Biomoleküle über magnetische Transporter befördern
Schwere und häufig unheilbare Erkrankungen müssen möglichst früh erkannt werden, um den Krankheitsverlauf positiv beeinflussen und das Leben des Patienten verlängern zu können. Bei Alzheimer, der mit etwa 600000 Krankheitsfällen in Deutschland häufigsten Demenzerkrankung, wird der Nachweis heute mit einer relativ aufwändigen Untersuchung der Rückenmarksflüssigkeit geführt. Ein neues Sensorkonzept, an dem am Institut für Physik gearbeitet wird, könnte langfristig die Chance eröffnen, diese Diagnose mit der Analyse von normalem Blut durchzuführen, sagt Professor Dr. Arno Ehresmann, Arbeitsgruppenleiter am Institut für Physik und Mitglied des Kasseler Nanowissenschaftenzentrums CINSaT.
Damit Sensoren, die Alzheimer-Krankheit aus einer geringen Menge von Körperflüssigkeit nachweisen können, müssen diese viel genauer als bisher arbeiten. Das Mengenverhältnis bestimmter Proteine im Organismus des Patienten „verrät“ die Erkrankung, jedoch enthält Blut nur eine geringe freie Mengen dieser Proteine. Es ist daher mehr oder minder zufällig, ob und wie viele dieser Proteine die Sensoroberfläche erreichen.
An diesem Punkt setzt die Forschung der Kasseler Wissenschaftler an. Sie wollen zunächst die Biomoleküle aus der zu untersuchenden Flüssigkeit mit Hilfe von magnetisierten Nanoteilchen, deren Oberfläche mit Fängermolekülen bedeckt ist, fangen. Dazu werden diese über wandernde magnetische Kraftfelder durch die Flüssigkeit gezogen und sorgen damit für eine Verwirbelung der Moleküle. Das wirkt gewissermassen wie ein „Quirl“, veranschaulicht Professor Ehresmann den Prozess.
Die Nanoteilchen mit den eingefangenen Biomolekülen werden dann mit den gleichen wandernden Kraftfeldern zu einem Sensor gezogen, der die magnetischen Teilchen erkennt. Die wandernden Kraftfelder werden in horizontal gestapelten nanometerdünnen Schichten aus ebenfalls teilweise magnetisiertem Material erzeugt. Eine schwierige Hürde bei dieser Architektur haben die Kasseler Wissenschaftler bereits überwunden: Die Physikerin Dr.
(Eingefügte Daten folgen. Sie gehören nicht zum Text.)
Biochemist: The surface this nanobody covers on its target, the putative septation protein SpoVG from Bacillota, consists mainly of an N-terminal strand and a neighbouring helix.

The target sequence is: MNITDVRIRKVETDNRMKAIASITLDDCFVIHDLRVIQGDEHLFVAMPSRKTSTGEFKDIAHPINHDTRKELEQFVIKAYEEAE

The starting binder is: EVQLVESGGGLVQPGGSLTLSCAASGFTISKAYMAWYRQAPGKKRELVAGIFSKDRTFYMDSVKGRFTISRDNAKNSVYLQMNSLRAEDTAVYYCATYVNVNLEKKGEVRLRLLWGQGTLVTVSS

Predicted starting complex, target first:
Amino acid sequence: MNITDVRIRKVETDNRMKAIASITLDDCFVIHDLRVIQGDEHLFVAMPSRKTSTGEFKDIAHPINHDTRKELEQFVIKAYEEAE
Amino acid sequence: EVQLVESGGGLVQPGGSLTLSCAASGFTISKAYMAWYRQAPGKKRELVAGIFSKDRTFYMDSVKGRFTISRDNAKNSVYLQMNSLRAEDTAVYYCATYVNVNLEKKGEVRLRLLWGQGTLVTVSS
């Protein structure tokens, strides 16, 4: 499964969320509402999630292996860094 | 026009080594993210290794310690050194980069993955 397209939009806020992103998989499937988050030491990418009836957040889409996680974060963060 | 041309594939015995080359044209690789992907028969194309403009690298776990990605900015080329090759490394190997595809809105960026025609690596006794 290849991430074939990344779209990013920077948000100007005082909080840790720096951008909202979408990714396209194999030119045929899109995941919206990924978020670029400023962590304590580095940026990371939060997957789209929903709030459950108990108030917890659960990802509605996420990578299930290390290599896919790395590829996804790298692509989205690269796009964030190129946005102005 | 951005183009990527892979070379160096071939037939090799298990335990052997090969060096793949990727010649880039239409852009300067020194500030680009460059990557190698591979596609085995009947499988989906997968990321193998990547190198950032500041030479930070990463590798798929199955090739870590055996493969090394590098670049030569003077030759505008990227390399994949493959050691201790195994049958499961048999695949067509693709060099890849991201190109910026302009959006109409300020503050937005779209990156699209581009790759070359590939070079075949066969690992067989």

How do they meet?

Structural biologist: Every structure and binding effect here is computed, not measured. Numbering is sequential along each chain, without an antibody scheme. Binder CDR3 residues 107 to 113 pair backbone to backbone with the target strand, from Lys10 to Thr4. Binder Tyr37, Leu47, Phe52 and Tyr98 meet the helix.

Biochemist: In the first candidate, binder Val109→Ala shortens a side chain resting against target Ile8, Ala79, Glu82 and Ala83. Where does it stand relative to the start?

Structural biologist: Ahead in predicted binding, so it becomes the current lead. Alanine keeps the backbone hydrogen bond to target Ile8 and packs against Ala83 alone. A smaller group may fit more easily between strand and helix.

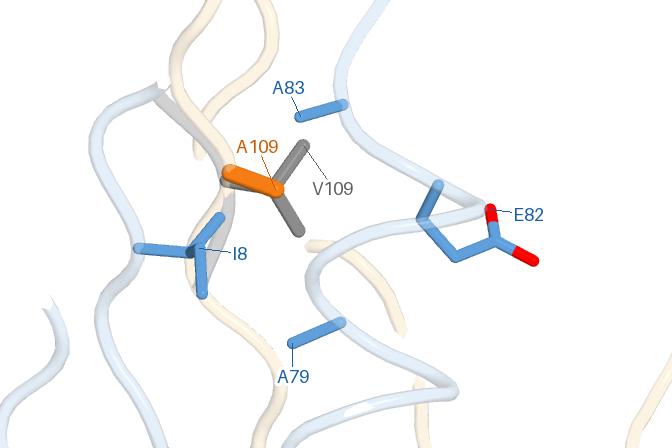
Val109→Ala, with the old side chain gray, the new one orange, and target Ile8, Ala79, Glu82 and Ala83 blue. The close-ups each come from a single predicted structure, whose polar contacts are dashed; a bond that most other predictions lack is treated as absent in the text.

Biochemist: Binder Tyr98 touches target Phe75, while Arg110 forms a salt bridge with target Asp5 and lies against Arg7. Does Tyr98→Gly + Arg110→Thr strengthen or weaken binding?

Tanja Weis, bis vor kurzem Mitarbeiterin des Forscherteams, hat herausgefunden, wie eine Verklumpung der Nanoteilchen, die sich normalerweise in der Untersuchungsflüssigkeit gegenseitig anziehen, verhindert werden kann. Dr. Weis hat für diese Entdeckung kürzlich den mit 2000 Euro dotierten Dissertationspreis des Vereins Deutscher Ingenieure (VDI) erhalten.
Neben einem Einsatz in der Diagnostik kann sich Professor Ehresmann auch die Verwendung des neuartigen Partikeltransportkonzepts in der chemischen Industrie vorstellen. Es könne dort beispielsweise Kosten sparen, weil bei teuren Analysen Material gespart wird.